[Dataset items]
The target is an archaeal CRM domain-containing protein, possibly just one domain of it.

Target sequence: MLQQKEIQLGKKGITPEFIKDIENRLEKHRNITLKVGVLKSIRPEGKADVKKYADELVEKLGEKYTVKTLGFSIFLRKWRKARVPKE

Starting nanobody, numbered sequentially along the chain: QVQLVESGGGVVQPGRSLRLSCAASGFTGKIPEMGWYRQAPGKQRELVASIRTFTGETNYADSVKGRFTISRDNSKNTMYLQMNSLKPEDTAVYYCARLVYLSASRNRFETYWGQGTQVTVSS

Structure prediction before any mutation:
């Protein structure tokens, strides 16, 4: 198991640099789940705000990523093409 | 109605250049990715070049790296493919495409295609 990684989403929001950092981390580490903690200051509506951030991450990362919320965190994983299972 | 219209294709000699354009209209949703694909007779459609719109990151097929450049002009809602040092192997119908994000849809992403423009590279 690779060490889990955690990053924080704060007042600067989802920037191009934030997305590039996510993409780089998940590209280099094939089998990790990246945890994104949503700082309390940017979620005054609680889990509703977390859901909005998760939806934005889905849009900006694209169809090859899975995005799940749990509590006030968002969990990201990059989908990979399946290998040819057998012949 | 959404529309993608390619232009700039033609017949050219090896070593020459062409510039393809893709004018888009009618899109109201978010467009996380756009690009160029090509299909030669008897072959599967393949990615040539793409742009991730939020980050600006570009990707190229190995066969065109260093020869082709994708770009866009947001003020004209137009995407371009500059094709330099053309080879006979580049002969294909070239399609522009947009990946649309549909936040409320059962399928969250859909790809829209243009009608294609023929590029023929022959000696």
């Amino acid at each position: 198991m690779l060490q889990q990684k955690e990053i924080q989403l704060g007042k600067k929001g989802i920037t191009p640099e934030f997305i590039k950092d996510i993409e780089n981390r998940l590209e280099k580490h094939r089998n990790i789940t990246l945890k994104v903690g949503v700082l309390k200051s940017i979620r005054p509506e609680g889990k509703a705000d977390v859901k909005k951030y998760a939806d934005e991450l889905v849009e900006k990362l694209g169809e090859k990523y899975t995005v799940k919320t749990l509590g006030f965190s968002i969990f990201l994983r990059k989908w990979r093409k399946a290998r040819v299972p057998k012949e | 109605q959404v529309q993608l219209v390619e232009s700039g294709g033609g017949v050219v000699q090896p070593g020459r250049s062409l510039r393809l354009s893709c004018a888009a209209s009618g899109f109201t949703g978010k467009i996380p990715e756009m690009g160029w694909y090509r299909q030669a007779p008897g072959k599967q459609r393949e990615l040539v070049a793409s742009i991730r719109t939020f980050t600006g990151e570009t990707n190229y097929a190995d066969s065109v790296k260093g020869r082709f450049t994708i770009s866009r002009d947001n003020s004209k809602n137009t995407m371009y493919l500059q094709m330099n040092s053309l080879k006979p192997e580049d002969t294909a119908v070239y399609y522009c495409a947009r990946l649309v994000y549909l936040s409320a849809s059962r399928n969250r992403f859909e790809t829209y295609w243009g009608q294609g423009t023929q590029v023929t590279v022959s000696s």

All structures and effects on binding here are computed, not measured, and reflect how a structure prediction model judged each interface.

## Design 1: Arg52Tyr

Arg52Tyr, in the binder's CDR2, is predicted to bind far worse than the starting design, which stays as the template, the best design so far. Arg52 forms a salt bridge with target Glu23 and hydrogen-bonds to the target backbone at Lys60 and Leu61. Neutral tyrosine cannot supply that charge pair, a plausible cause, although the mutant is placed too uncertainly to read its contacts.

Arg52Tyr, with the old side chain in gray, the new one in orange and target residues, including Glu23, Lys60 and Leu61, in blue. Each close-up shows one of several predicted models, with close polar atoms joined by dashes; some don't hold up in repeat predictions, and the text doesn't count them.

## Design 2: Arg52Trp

[WORK ITEM]
Transcribe each entry. Leave nothing out.

[PROBLEM SOLUTION]
The target is an archaeal CRM domain-containing protein, possibly just one domain of it.

Target sequence: MLQQKEIQLGKKGITPEFIKDIENRLEKHRNITLKVGVLKSIRPEGKADVKKYADELVEKLGEKYTVKTLGFSIFLRKWRKARVPKE

Starting nanobody, numbered sequentially along the chain: QVQLVESGGGVVQPGRSLRLSCAASGFTGKIPEMGWYRQAPGKQRELVASIRTFTGETNYADSVKGRFTISRDNSKNTMYLQMNSLKPEDTAVYYCARLVYLSASRNRFETYWGQGTQVTVSS

Structure prediction before any mutation:
């Protein structure tokens, strides 16, 4: 198991640099789940705000990523093409 | 109605250049990715070049790296493919495409295609 990684989403929001950092981390580490903690200051509506951030991450990362919320965190994983299972 | 219209294709000699354009209209949703694909007779459609719109990151097929450049002009809602040092192997119908994000849809992403423009590279 690779060490889990955690990053924080704060007042600067989802920037191009934030997305590039996510993409780089998940590209280099094939089998990790990246945890994104949503700082309390940017979620005054609680889990509703977390859901909005998760939806934005889905849009900006694209169809090859899975995005799940749990509590006030968002969990990201990059989908990979399946290998040819057998012949 | 959404529309993608390619232009700039033609017949050219090896070593020459062409510039393809893709004018888009009618899109109201978010467009996380756009690009160029090509299909030669008897072959599967393949990615040539793409742009991730939020980050600006570009990707190229190995066969065109260093020869082709994708770009866009947001003020004209137009995407371009500059094709330099053309080879006979580049002969294909070239399609522009947009990946649309549909936040409320059962399928969250859909790809829209243009009608294609023929590029023929022959000696």
């Amino acid at each position: 198991m690779l060490q889990q990684k955690e990053i924080q989403l704060g007042k600067k929001g989802i920037t191009p640099e934030f997305i590039k950092d996510i993409e780089n981390r998940l590209e280099k580490h094939r089998n990790i789940t990246l945890k994104v903690g949503v700082l309390k200051s940017i979620r005054p509506e609680g889990k509703a705000d977390v859901k909005k951030y998760a939806d934005e991450l889905v849009e900006k990362l694209g169809e090859k990523y899975t995005v799940k919320t749990l509590g006030f965190s968002i969990f990201l994983r990059k989908w990979r093409k399946a290998r040819v299972p057998k012949e | 109605q959404v529309q993608l219209v390619e232009s700039g294709g033609g017949v050219v000699q090896p070593g020459r250049s062409l510039r393809l354009s893709c004018a888009a209209s009618g899109f109201t949703g978010k467009i996380p990715e756009m690009g160029w694909y090509r299909q030669a007779p008897g072959k599967q459609r393949e990615l040539v070049a793409s742009i991730r719109t939020f980050t600006g990151e570009t990707n190229y097929a190995d066969s065109v790296k260093g020869r082709f450049t994708i770009s866009r002009d947001n003020s004209k809602n137009t995407m371009y493919l500059q094709m330099n040092s053309l080879k006979p192997e580049d002969t294909a119908v070239y399609y522009c495409a947009r990946l649309v994000y549909l936040s409320a849809s059962r399928n969250r992403f859909e790809t829209y295609w243009g009608q294609g423009t023929q590029v023929t590279v022959s000696s």

All structures and effects on binding here are computed, not measured, and reflect how a structure prediction model judged each interface.

## Design 1: Arg52Tyr

Arg52Tyr, in the binder's CDR2, is predicted to bind far worse than the starting design, which stays as the template, the best design so far. Arg52 forms a salt bridge with target Glu23 and hydrogen-bonds to the target backbone at Lys60 and Leu61. Neutral tyrosine cannot supply that charge pair, a plausible cause, although the mutant is placed too uncertainly to read its contacts.

Arg52Tyr, with the old side chain in gray, the new one in orange and target residues, including Glu23, Lys60 and Leu61, in blue. Each close-up shows one of several predicted models, with close polar atoms joined by dashes; some don't hold up in repeat predictions, and the text doesn't count them.

## Design 2: Arg52Trp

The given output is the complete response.